就难得的抢在贾政之前对贾母表态了:“老太太,媳妇也不说这事如何或不如何了,只一点——大老爷既然已是将这事儿告发于公堂之上了,那媳妇自然也是不便于亲身为自己一述清白的,故而还望老爷老太太为媳妇辩驳一二,媳妇自是衔草结环无以为报!”
于是也换得贾母惊奇的一督——便他她之前心中已是有些想法了吧,此时也不免因王夫人难得的‘乖顺’而吓到溃不成形了。
为了对方这简直是反常的乖顺:
……王夫人能亲自去公堂上走一遭证明自己的清白吗?
自然是不可能的。
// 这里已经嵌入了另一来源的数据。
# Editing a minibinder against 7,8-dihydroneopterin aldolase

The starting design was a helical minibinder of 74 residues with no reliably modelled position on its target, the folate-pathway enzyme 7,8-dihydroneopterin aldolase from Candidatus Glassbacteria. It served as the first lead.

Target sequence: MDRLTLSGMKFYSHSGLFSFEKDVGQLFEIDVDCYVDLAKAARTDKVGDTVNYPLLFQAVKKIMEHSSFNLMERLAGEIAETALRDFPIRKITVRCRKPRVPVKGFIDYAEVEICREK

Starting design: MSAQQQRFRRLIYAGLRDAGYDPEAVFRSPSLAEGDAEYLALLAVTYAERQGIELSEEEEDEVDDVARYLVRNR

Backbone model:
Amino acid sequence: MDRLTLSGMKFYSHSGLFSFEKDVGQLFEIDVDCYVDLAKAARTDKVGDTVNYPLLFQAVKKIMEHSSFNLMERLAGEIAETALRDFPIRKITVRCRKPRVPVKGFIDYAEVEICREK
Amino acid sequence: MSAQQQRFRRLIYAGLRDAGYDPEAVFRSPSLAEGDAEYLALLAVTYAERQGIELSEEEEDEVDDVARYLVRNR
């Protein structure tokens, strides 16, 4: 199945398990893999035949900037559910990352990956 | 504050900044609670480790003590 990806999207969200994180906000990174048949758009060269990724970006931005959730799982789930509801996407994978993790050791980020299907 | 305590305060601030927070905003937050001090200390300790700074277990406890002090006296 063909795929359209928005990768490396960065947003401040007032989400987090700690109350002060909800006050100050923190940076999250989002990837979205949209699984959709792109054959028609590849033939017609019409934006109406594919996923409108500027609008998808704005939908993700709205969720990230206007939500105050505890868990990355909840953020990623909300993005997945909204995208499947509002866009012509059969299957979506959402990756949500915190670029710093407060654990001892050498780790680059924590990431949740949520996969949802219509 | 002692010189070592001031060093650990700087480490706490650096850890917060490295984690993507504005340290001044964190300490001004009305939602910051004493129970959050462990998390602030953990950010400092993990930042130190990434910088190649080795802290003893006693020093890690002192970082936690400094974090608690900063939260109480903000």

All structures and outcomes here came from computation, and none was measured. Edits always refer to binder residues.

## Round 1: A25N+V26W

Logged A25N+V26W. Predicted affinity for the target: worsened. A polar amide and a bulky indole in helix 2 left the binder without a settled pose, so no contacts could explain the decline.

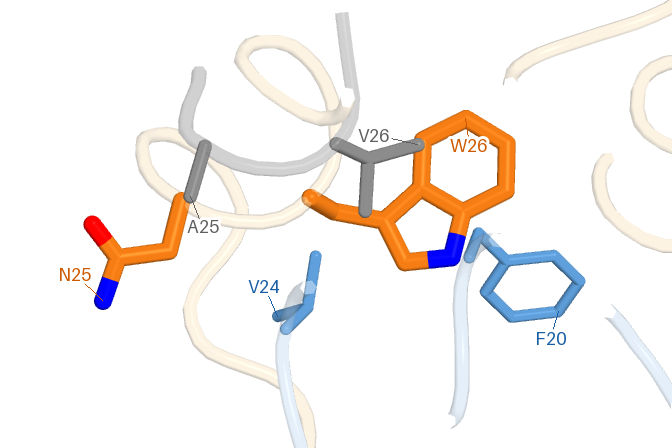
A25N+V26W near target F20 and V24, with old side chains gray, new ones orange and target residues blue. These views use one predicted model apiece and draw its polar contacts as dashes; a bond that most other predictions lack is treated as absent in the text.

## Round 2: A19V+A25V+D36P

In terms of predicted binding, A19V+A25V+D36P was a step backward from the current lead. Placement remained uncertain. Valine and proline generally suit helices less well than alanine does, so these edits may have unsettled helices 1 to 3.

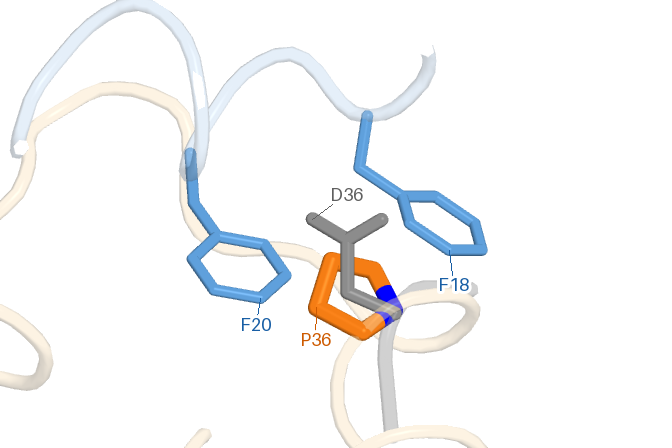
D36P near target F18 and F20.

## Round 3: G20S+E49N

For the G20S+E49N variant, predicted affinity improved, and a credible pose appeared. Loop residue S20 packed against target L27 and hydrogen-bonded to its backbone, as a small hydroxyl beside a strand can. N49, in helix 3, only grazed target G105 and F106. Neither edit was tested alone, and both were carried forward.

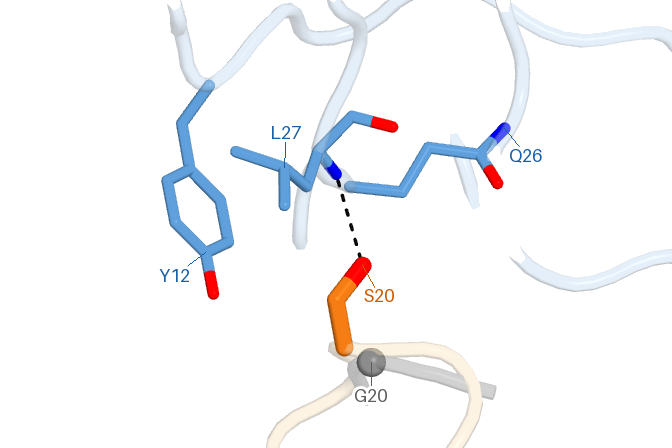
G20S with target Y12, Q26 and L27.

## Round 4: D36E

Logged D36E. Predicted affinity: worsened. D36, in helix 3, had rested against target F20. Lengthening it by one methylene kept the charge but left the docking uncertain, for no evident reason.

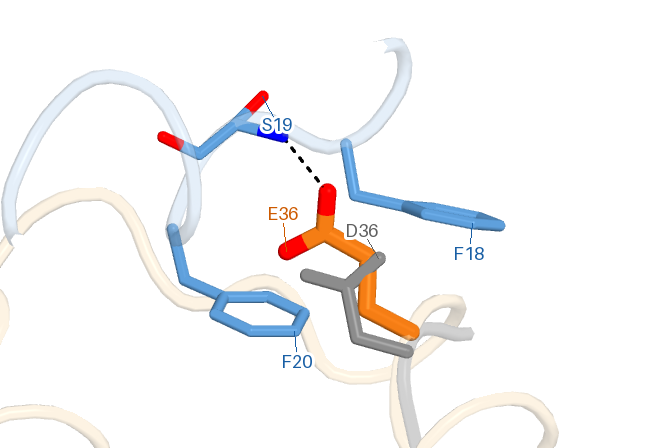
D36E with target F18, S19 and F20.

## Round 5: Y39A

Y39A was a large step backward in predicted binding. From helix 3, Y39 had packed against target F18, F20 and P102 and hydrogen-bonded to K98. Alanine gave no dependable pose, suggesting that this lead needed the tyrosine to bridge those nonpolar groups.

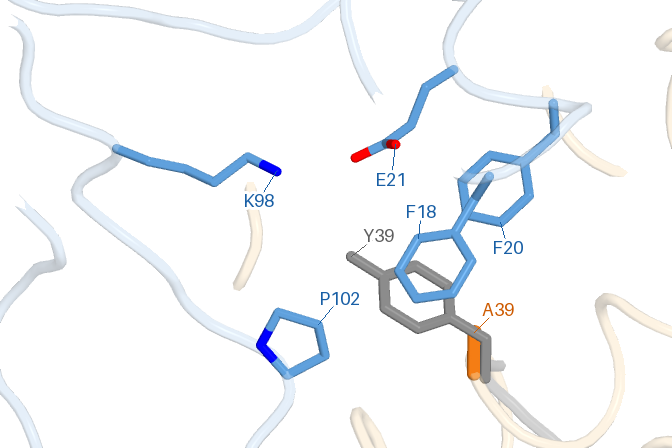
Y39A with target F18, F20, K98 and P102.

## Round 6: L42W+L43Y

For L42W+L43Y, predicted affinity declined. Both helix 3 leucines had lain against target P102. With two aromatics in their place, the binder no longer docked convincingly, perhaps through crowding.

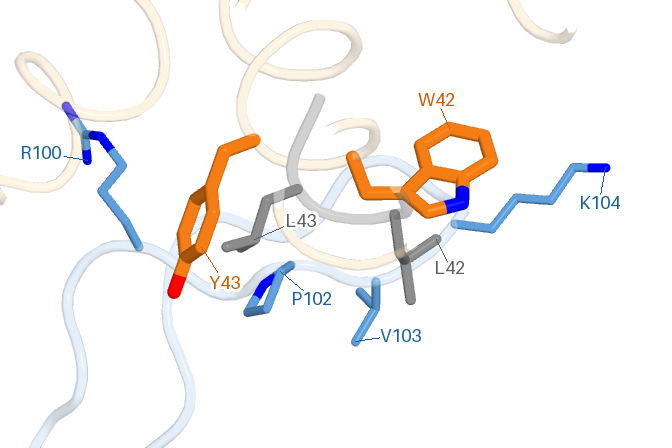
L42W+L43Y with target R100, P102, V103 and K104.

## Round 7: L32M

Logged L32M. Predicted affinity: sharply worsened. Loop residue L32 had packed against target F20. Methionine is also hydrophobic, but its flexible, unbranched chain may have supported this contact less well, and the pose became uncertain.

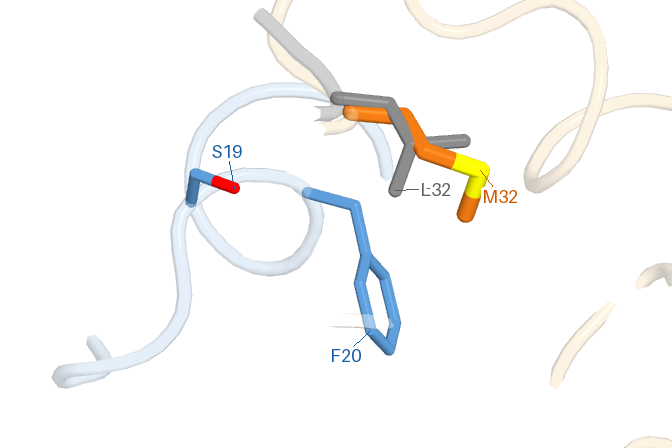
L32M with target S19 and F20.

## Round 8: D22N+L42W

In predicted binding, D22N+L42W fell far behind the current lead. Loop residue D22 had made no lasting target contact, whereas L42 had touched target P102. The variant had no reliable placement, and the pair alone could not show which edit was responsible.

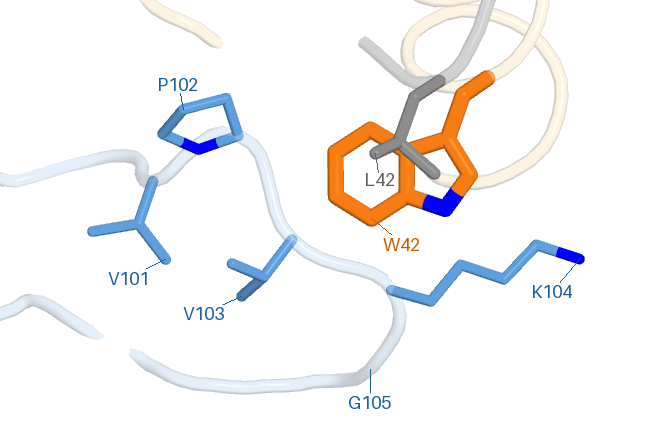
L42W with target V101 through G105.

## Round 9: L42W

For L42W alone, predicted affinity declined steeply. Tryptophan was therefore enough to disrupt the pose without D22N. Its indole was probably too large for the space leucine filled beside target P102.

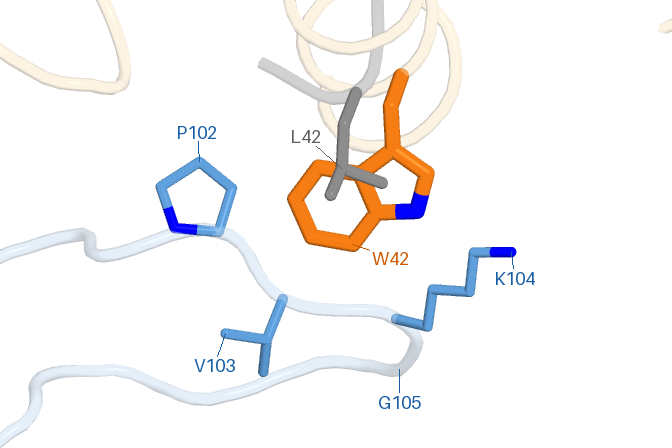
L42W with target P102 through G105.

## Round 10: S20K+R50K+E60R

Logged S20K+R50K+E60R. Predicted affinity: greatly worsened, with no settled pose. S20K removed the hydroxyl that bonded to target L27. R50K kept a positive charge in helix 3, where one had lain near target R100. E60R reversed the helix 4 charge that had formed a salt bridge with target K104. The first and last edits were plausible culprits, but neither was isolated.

别说贾家了,但凡要些脸面的人家,都没有这样叫家里女人抛头露面受人嘲讽的道理的。
可要说王夫人也就真的会因此没有法子只能任由贾政……和贾母搓揉?
却是更好笑了好吗!
自入贾家以来,这女人什么时候抛头露面过?不也一样混成了贾母之下的贾家第二‘势力’吗?不说贾政那个蠢的被她玩弄于股掌之间,只说贾赦这个混不吝的,不也同样只能借助‘胡搅蛮缠’才能勉强在她面上争上一争?
虽其间也多少有来自贾母的支持吧,但王夫人不也同样有本事一面靠着贾母这堵高墙一面狠挖贾母的墙角?换个人又能有这么大的本事了?
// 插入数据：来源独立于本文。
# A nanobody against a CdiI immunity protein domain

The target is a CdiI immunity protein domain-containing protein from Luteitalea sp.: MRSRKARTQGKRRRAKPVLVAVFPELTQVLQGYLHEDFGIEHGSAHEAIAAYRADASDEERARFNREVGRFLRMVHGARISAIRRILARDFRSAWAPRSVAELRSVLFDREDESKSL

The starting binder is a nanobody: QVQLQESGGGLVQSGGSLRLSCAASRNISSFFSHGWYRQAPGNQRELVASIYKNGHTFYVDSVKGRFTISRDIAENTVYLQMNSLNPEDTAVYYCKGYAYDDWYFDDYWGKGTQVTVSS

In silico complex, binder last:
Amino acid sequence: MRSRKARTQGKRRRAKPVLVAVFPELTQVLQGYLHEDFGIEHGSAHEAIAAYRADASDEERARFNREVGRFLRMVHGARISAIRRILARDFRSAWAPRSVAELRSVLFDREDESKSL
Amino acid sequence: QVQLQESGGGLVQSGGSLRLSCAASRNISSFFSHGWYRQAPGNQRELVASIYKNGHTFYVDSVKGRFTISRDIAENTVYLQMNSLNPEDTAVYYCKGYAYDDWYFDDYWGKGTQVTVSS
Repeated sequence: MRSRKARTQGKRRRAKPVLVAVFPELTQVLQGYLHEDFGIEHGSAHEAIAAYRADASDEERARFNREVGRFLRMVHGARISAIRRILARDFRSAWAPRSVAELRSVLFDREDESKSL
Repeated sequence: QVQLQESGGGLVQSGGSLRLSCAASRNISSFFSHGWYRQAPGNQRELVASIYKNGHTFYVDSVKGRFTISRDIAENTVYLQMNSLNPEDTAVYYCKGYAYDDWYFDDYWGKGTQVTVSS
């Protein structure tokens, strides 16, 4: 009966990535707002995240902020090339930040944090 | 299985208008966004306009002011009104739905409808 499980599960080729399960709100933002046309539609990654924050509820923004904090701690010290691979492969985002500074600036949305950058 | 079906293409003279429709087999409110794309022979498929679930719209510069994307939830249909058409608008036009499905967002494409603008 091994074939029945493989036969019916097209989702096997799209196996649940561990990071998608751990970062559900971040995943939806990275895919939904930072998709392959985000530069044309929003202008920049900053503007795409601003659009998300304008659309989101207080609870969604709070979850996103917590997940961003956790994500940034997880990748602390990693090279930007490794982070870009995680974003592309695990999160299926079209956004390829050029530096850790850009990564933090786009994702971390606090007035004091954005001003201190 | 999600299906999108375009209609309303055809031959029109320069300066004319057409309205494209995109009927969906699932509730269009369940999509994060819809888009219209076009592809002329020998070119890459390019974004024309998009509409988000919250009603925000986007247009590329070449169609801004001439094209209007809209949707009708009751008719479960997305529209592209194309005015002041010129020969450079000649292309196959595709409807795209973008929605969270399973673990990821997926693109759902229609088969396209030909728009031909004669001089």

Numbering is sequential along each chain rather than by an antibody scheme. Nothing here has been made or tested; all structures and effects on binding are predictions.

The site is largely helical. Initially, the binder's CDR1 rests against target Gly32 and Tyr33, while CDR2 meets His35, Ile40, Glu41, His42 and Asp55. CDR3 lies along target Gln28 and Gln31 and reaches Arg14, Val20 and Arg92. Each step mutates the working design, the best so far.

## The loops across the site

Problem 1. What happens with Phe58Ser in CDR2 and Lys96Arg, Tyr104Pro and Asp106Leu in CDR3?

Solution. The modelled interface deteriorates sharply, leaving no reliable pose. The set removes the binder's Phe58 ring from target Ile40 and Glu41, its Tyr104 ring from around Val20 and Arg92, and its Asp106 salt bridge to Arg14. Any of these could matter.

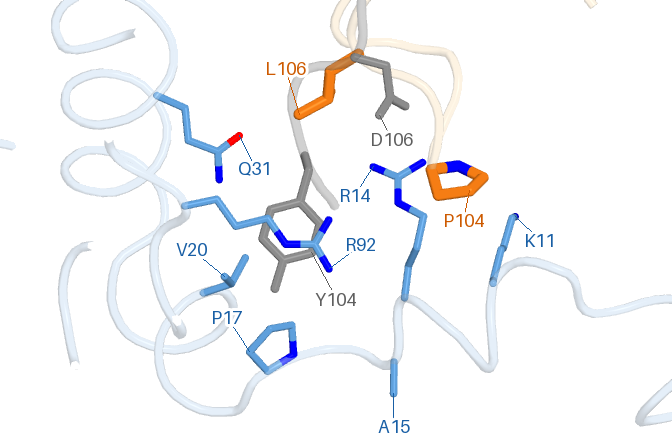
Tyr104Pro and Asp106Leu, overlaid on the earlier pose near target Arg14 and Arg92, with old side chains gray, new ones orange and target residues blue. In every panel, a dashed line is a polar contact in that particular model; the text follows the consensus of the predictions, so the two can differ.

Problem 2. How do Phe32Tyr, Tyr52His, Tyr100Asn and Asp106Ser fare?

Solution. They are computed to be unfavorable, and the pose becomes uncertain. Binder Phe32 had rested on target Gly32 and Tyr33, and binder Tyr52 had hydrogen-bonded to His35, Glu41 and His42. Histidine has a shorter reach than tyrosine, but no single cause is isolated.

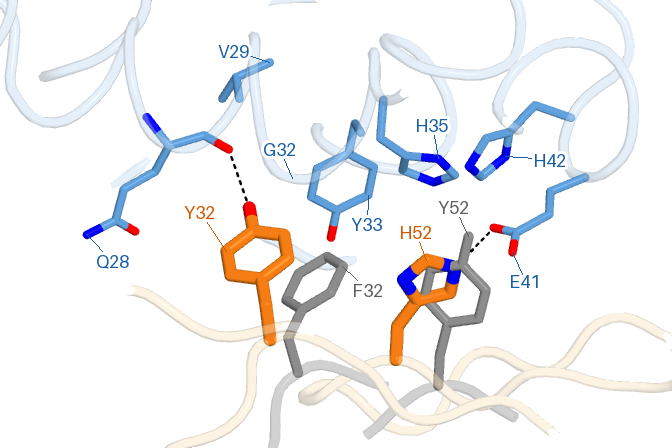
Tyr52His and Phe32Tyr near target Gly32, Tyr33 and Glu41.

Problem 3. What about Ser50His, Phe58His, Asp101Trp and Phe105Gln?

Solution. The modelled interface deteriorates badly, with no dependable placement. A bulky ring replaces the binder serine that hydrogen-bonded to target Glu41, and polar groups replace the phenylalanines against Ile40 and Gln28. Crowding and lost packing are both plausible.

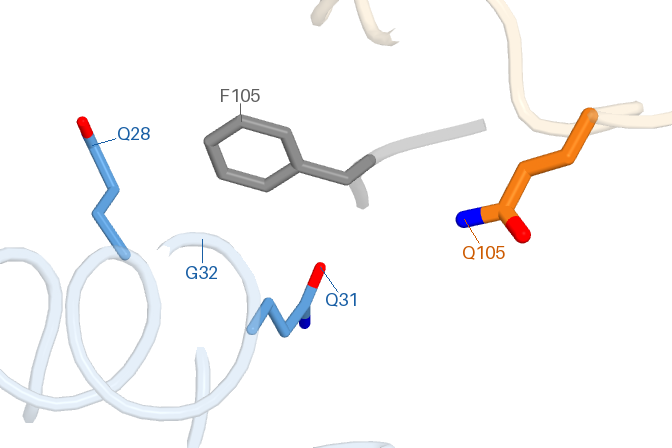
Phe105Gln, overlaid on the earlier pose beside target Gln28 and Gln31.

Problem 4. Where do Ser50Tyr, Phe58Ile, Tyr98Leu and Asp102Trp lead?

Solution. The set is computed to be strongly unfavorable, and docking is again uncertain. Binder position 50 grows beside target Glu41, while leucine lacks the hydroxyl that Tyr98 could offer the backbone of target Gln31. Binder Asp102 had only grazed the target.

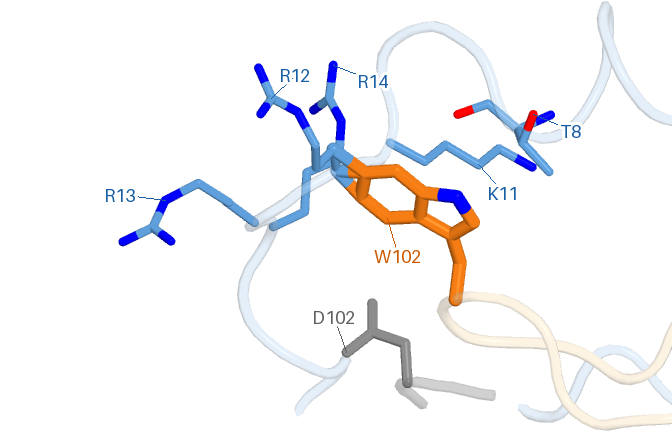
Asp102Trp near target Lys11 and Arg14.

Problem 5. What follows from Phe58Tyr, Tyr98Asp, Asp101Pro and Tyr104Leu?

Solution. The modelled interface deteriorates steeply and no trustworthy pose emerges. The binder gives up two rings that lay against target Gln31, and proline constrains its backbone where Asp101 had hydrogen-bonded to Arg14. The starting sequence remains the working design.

所以,当现在的王夫人抢先摆出了一副弱者的姿态”时,也由不得贾母不想多些了吧?
就道:“老二媳妇,我们一家子人难道还会说两家子话不成?便珠儿去了,这宝玉不也是个好的吗?你又何必想些有的没的?且一齐将眼前这些破事儿撕撸了,咱们也好乐呵呵的等着享宝玉的福气!”
当即就听得王夫人只能用一副感激涕零的神情来遮掩自己眸光中的冷厉了。